COVID-19 und die sehr schnelle Entwicklung wirksamer Impfstoffe haben den Fokus auf Mikrofluidik und angegliederte Themengebiete gelegt. Mikrosysteme, die kleinste Flüssigkeits- und Gasmengen sicher handhaben können, sind aus der Medizintechnik nicht mehr wegzudenken.

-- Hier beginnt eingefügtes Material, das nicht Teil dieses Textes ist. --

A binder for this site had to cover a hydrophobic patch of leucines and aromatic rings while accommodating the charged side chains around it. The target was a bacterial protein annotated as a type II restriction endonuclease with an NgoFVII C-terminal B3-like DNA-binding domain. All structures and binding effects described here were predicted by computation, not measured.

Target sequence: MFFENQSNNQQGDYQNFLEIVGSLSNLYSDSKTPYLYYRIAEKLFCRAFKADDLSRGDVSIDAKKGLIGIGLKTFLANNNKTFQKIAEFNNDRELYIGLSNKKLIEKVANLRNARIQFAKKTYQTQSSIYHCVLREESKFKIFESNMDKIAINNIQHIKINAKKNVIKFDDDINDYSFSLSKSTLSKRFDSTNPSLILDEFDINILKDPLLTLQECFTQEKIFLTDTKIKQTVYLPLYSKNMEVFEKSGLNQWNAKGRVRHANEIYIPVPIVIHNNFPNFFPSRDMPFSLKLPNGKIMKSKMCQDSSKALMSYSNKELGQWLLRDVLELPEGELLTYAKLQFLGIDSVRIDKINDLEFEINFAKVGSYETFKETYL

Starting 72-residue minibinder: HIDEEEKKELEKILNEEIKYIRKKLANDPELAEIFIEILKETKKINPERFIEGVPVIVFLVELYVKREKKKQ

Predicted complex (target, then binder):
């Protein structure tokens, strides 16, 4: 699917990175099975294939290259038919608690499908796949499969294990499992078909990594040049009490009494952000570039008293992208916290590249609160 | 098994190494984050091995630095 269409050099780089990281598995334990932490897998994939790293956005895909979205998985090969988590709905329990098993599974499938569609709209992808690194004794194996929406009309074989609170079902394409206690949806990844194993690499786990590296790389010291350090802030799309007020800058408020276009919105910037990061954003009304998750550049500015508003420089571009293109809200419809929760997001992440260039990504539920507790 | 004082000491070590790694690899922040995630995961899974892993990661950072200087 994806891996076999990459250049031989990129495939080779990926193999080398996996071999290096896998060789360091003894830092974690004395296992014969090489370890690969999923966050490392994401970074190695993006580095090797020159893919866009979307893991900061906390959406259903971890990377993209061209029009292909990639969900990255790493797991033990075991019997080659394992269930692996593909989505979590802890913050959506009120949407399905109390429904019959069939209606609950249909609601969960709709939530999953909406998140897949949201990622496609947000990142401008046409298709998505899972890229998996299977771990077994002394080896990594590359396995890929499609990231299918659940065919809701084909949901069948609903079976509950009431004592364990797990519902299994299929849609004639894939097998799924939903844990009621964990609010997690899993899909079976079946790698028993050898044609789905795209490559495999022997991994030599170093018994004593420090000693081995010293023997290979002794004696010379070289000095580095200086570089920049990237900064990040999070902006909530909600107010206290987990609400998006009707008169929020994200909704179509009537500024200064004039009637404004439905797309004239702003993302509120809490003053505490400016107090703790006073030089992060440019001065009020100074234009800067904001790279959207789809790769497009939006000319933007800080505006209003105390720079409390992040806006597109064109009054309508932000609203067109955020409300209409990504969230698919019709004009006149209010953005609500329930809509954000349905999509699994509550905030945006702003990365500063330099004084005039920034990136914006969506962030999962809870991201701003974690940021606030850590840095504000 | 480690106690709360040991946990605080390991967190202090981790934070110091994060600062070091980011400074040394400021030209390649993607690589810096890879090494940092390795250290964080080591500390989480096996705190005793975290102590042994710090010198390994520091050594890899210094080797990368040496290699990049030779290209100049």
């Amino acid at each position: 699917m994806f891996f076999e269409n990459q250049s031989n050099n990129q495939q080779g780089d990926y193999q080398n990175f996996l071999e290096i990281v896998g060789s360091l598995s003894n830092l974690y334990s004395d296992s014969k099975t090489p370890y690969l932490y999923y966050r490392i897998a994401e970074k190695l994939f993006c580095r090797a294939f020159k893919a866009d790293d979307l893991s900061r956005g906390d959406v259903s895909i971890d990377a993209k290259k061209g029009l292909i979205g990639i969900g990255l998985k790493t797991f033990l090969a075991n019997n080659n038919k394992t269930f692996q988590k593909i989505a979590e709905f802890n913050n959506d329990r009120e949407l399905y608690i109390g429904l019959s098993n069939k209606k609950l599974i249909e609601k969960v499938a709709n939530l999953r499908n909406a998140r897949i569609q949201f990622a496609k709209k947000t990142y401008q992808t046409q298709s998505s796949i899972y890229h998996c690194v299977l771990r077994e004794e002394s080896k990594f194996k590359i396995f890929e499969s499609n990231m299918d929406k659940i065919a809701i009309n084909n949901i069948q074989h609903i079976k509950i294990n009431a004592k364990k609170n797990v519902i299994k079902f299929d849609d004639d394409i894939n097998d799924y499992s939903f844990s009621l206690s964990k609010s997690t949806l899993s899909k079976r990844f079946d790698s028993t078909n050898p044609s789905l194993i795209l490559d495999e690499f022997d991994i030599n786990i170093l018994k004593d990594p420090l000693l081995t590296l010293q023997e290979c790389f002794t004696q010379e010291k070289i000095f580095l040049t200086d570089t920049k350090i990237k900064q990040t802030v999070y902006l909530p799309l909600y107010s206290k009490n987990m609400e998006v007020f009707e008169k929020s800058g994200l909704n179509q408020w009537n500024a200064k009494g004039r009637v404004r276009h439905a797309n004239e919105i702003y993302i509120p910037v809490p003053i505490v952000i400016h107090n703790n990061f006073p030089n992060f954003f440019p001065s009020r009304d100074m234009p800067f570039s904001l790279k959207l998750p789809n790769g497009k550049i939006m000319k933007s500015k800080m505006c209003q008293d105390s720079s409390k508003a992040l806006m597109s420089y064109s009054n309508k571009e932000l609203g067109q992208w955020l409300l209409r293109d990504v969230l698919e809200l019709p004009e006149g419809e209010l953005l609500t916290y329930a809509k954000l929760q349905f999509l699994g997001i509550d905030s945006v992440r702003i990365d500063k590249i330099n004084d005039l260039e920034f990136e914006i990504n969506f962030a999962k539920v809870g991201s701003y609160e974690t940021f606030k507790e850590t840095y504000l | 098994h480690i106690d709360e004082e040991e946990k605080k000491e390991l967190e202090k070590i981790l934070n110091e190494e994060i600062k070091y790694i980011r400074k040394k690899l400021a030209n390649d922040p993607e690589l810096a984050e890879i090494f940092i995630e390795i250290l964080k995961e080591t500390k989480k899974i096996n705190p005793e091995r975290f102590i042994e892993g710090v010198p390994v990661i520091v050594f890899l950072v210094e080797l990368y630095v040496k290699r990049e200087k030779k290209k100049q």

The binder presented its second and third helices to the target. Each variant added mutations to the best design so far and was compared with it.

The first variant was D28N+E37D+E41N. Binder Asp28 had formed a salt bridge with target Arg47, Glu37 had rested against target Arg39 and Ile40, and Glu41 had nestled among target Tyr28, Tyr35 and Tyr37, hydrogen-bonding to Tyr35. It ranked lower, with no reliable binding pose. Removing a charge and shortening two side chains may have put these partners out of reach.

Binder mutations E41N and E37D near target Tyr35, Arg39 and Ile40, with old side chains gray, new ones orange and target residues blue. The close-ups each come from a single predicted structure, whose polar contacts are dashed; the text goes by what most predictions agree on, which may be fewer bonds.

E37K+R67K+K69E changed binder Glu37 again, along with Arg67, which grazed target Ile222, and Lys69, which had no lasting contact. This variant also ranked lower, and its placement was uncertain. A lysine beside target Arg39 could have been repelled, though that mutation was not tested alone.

Das COMPAMED Innovationsforum 2021 und die beteiligten Experten aus den Unternehmen zeigten spannende Beispiele auf und förderten damit zugleich die Lust auf den Mix an Themen und Produktneuheiten der COMPAMED 2021 im November: von Mikrotechnik über neue Materialien bis hin zu Verpackungslösungen für die Medizintechnik und Antworten auf alle Fragen, die sich entlang der Prozesskette der medizintechnischen Produktentwicklung und Fertigung ergeben.